THE TASK -> Every entry in the data that follows should come back exactly, pictures aside.
== EXTRACTED RECORDS
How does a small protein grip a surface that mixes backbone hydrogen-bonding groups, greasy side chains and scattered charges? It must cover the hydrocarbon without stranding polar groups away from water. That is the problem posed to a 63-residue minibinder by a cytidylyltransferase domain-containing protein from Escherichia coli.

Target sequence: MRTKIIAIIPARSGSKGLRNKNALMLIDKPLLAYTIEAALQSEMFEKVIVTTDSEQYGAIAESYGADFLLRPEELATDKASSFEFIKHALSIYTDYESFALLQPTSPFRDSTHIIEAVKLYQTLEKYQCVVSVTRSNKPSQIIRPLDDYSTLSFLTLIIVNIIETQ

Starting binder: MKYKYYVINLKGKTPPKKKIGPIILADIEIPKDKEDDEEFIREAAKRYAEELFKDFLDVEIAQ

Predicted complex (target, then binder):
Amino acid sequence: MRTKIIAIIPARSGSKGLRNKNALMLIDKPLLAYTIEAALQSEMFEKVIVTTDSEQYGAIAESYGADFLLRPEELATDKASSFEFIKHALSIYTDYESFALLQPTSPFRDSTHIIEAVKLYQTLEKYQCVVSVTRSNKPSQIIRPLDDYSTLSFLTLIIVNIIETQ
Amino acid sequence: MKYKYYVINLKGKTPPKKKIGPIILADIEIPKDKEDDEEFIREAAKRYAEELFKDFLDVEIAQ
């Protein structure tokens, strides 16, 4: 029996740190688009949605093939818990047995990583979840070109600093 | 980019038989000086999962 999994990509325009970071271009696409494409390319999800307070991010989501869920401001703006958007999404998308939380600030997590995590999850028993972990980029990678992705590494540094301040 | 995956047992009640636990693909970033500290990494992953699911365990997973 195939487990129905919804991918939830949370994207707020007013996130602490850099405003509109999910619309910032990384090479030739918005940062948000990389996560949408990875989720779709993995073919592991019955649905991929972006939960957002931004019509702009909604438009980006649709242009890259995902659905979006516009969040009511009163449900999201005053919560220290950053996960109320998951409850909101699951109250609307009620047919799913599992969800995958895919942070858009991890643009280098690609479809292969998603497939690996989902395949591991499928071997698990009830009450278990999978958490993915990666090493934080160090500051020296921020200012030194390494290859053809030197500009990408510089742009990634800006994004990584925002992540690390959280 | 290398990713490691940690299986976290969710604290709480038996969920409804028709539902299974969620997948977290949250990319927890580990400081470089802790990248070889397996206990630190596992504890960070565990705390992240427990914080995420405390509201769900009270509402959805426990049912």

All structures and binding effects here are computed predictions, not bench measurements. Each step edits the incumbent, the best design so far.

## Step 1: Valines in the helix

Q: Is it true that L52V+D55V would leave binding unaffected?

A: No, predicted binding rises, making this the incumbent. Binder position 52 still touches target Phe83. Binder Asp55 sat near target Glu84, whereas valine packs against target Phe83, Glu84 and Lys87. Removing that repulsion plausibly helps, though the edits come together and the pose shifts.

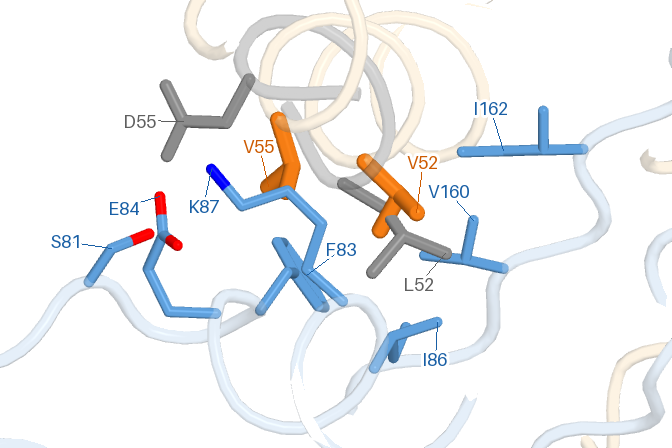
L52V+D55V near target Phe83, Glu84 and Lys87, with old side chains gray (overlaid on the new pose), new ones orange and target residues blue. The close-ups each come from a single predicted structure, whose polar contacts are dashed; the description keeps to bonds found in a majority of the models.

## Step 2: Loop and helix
====
WRITTEN SOLUTION ->
How does a small protein grip a surface that mixes backbone hydrogen-bonding groups, greasy side chains and scattered charges? It must cover the hydrocarbon without stranding polar groups away from water. That is the problem posed to a 63-residue minibinder by a cytidylyltransferase domain-containing protein from Escherichia coli.

Target sequence: MRTKIIAIIPARSGSKGLRNKNALMLIDKPLLAYTIEAALQSEMFEKVIVTTDSEQYGAIAESYGADFLLRPEELATDKASSFEFIKHALSIYTDYESFALLQPTSPFRDSTHIIEAVKLYQTLEKYQCVVSVTRSNKPSQIIRPLDDYSTLSFLTLIIVNIIETQ

Starting binder: MKYKYYVINLKGKTPPKKKIGPIILADIEIPKDKEDDEEFIREAAKRYAEELFKDFLDVEIAQ

Predicted complex (target, then binder):
Amino acid sequence: MRTKIIAIIPARSGSKGLRNKNALMLIDKPLLAYTIEAALQSEMFEKVIVTTDSEQYGAIAESYGADFLLRPEELATDKASSFEFIKHALSIYTDYESFALLQPTSPFRDSTHIIEAVKLYQTLEKYQCVVSVTRSNKPSQIIRPLDDYSTLSFLTLIIVNIIETQ
Amino acid sequence: MKYKYYVINLKGKTPPKKKIGPIILADIEIPKDKEDDEEFIREAAKRYAEELFKDFLDVEIAQ
């Protein structure tokens, strides 16, 4: 029996740190688009949605093939818990047995990583979840070109600093 | 980019038989000086999962 999994990509325009970071271009696409494409390319999800307070991010989501869920401001703006958007999404998308939380600030997590995590999850028993972990980029990678992705590494540094301040 | 995956047992009640636990693909970033500290990494992953699911365990997973 195939487990129905919804991918939830949370994207707020007013996130602490850099405003509109999910619309910032990384090479030739918005940062948000990389996560949408990875989720779709993995073919592991019955649905991929972006939960957002931004019509702009909604438009980006649709242009890259995902659905979006516009969040009511009163449900999201005053919560220290950053996960109320998951409850909101699951109250609307009620047919799913599992969800995958895919942070858009991890643009280098690609479809292969998603497939690996989902395949591991499928071997698990009830009450278990999978958490993915990666090493934080160090500051020296921020200012030194390494290859053809030197500009990408510089742009990634800006994004990584925002992540690390959280 | 290398990713490691940690299986976290969710604290709480038996969920409804028709539902299974969620997948977290949250990319927890580990400081470089802790990248070889397996206990630190596992504890960070565990705390992240427990914080995420405390509201769900009270509402959805426990049912």

All structures and binding effects here are computed predictions, not bench measurements. Each step edits the incumbent, the best design so far.

## Step 1: Valines in the helix

Q: Is it true that L52V+D55V would leave binding unaffected?

A: No, predicted binding rises, making this the incumbent. Binder position 52 still touches target Phe83. Binder Asp55 sat near target Glu84, whereas valine packs against target Phe83, Glu84 and Lys87. Removing that repulsion plausibly helps, though the edits come together and the pose shifts.

L52V+D55V near target Phe83, Glu84 and Lys87, with old side chains gray (overlaid on the new pose), new ones orange and target residues blue. The close-ups each come from a single predicted structure, whose polar contacts are dashed; the description keeps to bonds found in a majority of the models.

## Step 2: Loop and helix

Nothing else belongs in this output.